Many critics cite the SAT’s gender bias against females as one of its biggest flaws, which attributes to the test’s “guessing” component. Because test takers are penalized for wrong answers, students are encouraged to leave answers blank if they do not feel confident in their answer. According to the website of Schaeffer’s nonprofit, FairTest, “males are more likely to take risks on the test and guess when they do not know the answer, whereas females tend to answer the question only if they are sure they are correct.” Since guessing often pays off, this leads to a considerable gap between female and male performance on the test.

Lisa Liberati, a Princeton Review Tutor, agreed that female intelligence is not accurately represented by the test. “Girls do dramatically better in their high school courses than boys. And yet their SAT scores are worse,” she said.

Ponnusamy also asserted that the test’s questions can be unfair to students who have less experience in the world with a given topic, suggesting that even reading passages could be unintentionally unfair.

“If the word ‘yacht’ is used in a passage, a kid who grows up in Marina Del Rey knows what that is, but a kid who grows up in the middle of Oklahoma is like, ‘What the heck is a yacht?’” he said.

Signaling Success?
Although an applicant’s test score alone does not determine whether he or she is accepted to a university, some worry that the SAT does not accurately predict a student’s future success and even encourages strategies that will be harmful later in life.

Ponnusamy said that although the SAT does not necessarily determine an applicant’s fate, “most colleges and universities don’t train the young admissions officers, who are the ones that do the bulk of the [application] reading, on how exactly the SATs are constructed and how to go about using [it] effectively to make decisions.”

However, Levin said that college admissions officers should be using students’ SAT scores as a “fair national benchmark” to level the playing field across all high school students.

Yet members of the education industry are adamant that standardized tests are not accurate in predicting the level of success a student will have in college and beyond.

“There are plenty of slow readers who wouldn’t be able to get through a reading section of the SAT who would do perfectly fine in a college level literature course,” Ponnusamy said.

Schaeffer concurred, arguing that there are much more accurate ways to estimate a student’s ability to do well in college.

“As a tool to predict college performance, even the test makers admit that high school grades are a better predictor,” he said.

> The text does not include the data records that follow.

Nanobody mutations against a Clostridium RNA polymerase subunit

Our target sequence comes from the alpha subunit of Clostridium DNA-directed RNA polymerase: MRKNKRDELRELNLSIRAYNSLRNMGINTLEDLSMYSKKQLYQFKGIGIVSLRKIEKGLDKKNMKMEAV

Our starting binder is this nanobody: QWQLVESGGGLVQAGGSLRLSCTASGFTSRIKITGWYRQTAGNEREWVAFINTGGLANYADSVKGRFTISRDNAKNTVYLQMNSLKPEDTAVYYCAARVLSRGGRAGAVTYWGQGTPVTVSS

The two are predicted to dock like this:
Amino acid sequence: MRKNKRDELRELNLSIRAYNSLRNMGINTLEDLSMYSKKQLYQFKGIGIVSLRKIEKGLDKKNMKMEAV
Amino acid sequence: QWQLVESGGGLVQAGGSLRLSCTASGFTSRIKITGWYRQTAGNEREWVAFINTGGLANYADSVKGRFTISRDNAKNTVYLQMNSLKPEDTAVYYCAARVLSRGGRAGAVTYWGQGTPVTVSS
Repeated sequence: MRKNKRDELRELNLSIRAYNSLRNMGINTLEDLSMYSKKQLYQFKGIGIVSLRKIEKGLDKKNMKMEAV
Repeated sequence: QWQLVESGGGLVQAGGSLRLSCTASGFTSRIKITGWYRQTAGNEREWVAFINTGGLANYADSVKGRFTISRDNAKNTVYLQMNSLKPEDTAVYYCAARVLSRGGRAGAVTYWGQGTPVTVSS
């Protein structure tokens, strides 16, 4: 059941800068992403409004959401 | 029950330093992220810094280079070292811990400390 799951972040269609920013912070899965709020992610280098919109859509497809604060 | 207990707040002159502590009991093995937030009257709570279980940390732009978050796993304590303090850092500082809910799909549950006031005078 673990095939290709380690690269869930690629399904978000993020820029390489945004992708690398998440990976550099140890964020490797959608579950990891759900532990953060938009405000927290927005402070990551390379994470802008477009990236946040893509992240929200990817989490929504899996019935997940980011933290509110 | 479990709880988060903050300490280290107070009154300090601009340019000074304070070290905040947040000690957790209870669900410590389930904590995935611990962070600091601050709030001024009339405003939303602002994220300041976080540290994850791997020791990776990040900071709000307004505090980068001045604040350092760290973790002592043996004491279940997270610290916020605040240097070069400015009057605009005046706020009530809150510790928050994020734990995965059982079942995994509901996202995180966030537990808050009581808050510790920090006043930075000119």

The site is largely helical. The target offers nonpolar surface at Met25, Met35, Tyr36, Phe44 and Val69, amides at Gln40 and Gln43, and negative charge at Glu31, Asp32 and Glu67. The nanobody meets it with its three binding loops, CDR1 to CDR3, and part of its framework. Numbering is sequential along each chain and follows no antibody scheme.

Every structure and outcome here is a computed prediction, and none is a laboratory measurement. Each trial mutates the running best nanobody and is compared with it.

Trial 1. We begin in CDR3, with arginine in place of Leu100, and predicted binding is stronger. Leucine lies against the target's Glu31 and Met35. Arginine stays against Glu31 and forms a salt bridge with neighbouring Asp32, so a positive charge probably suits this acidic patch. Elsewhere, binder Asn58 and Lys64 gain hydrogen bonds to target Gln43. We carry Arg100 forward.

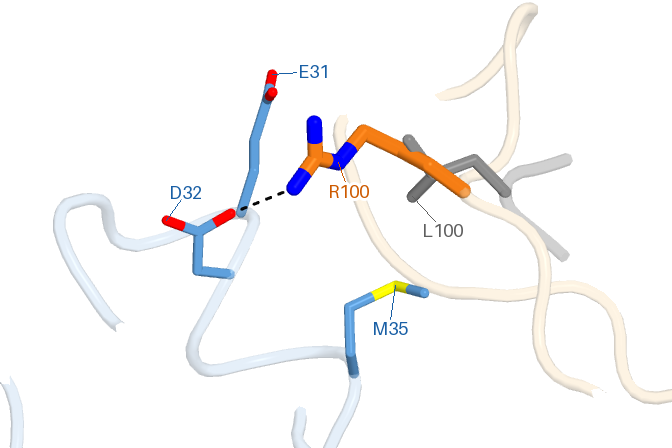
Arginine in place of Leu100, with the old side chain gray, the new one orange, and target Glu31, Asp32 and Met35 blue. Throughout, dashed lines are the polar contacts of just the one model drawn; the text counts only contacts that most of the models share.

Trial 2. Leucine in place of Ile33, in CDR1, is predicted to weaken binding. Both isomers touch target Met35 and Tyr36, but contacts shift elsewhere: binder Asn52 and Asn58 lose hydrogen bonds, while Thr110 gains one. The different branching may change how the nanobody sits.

But Levin cited last year’s NACAC Report of the Commission on the Use of Standardized Tests in Undergraduate Admission as proof that there is little discrepancy between a student’s high school grade point average and her SAT score.

Furthermore, Schaeffer argues that studying for the SAT actually teaches students bad habits such as not reading directions that could hurt academic performance later in life. Tutors often tell students to forget challenging questions and focus on the easy ones; though it would most likely be beneficial to do this on the SAT, Schaeffer said this mindset will ultimately be harmful in college and beyond.

Audrey ’14 disagreed, saying that she understands most of the strategies she learned during test prep only apply to the SAT and that she did learn valuable grammar information that she now uses in English class.

Furthermore, Schaeffer said that because scores do not always reflect academic success, taking the SAT can be unnecessarily damaging to students’ self-esteem.

“Students who do very well in the classroom and not so well on the SAT internalize their results and believe they are their SAT score. It reduces aspirations,” Schaeffer said.

Clara ’14, who is currently preparing to take the SAT, seemed to embody Schaeffer’s concerns.

“If you fail the test you are going to die unhappy and without fulfilling your dreams,”  she said.